We meet with this preamble to a law enacted at the very beginning of this reign: “Whereas divers persons of small garrison of land or other possessions do make great retinue of people, as well of esquires as of others, in many parts of the realm, giving to them hats and other livery of one suit by year taking again towards them the value of the same livery, or percase the double value, by such covenant and assurance, that every of them shall maintain other in all quarrels, be they reasonable or unreasonable, to the great mischief and oppression of the people, etc.”[**]
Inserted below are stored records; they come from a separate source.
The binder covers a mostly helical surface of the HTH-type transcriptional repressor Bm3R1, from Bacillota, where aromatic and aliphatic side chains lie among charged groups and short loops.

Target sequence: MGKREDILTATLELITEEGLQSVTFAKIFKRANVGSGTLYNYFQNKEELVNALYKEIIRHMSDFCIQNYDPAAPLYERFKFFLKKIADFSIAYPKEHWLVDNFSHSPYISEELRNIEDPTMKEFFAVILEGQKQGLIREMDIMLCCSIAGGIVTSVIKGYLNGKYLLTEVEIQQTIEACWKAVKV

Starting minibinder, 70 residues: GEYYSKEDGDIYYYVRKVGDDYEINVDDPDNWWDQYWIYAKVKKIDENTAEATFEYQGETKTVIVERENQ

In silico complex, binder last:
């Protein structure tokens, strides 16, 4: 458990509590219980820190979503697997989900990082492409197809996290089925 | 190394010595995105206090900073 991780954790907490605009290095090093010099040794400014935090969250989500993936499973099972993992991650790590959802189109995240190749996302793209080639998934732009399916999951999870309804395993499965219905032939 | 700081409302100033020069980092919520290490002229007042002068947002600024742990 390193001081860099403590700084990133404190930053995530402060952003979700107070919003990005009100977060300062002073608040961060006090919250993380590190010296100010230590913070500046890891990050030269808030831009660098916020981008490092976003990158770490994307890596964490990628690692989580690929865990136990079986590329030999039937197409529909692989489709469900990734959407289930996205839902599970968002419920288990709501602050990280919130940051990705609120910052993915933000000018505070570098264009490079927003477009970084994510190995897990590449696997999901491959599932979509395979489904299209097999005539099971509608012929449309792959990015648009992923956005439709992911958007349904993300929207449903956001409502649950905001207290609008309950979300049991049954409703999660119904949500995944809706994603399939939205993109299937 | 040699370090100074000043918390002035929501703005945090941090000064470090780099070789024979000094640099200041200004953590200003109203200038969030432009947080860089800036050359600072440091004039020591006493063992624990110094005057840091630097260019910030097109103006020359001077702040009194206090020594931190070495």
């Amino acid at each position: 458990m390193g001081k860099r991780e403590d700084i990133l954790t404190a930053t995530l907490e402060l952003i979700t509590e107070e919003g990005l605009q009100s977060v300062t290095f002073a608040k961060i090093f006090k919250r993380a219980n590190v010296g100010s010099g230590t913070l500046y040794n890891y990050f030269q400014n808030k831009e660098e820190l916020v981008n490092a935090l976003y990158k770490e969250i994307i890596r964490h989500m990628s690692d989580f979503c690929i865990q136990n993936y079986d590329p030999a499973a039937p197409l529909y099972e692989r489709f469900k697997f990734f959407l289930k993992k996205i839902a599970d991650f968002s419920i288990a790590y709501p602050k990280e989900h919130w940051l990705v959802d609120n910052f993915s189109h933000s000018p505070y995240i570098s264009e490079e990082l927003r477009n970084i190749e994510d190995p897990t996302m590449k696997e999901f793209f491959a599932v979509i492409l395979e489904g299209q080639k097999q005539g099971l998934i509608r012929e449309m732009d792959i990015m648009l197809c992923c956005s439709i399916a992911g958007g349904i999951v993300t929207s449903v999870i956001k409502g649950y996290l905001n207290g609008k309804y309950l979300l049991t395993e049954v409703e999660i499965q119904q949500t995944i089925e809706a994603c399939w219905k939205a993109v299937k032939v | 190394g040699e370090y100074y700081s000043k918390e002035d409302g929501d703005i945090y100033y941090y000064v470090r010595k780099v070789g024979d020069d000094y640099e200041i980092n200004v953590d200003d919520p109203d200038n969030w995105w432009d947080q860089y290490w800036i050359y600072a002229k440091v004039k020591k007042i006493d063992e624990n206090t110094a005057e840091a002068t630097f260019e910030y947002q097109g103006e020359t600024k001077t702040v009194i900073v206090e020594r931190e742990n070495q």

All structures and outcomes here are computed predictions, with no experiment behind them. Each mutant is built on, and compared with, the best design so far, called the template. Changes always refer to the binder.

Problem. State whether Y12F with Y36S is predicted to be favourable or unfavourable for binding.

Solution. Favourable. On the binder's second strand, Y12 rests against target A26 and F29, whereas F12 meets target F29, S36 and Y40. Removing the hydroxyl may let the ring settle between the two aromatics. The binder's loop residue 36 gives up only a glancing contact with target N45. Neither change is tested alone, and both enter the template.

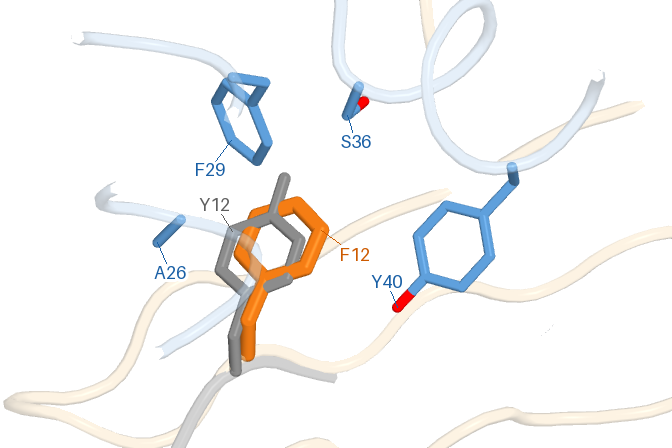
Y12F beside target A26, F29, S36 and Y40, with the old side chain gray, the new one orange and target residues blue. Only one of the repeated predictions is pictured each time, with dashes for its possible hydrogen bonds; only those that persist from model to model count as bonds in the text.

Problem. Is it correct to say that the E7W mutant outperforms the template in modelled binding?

     * Froissard, liv. i. chap. 133, 134. Walsing. p. 298, 299,
     300. etc. Knyghtor., p. 2671.

     ** I Richard, II. chap. 7

This preamble contains a true picture of the state of the kingdom. The laws had been so feebly executed, even during the long, active, and vigilant reign of Edward III., that no subject could trust to their protection. Men openly associated themselves, under the patronage of some great baron, for their mutual defence. They wore public badges, by which their confederacy was distinguished. They supported each other in all quarrels, iniquities, extortions, murders, robberies, and other crimes. Their chief was more their sovereign than the king himself; and their own band was more connected with them than their country. Hence the perpetual turbulence, disorders, factions, and civil wars of those times: hence the small regard paid to a character, or the opinion of the public: hence the large discretionary prerogatives of the crown, and the danger which might have ensued from the too great limitation of them. If the king had possessed no arbitrary powers, while all the nobles assumed and exercised them, there must have ensued an absolute anarchy in the state.

One great mischief attending these confederacies was, the extorting from the king pardons for the most enormous crimes. The parliament often endeavored, in the last reign, to deprive the prince of this prerogative; but, in the present, they were content with an abridgment of it. They enacted, that no pardon for rapes, or for murder from malice prepense, should be valid, unless the crime were particularly specified in it.[*] There were also some other circumstances required for passing any pardon of this kind: an excellent law, but ill observed, like most laws that thwart the manners of the people, and the prevailing customs of the times.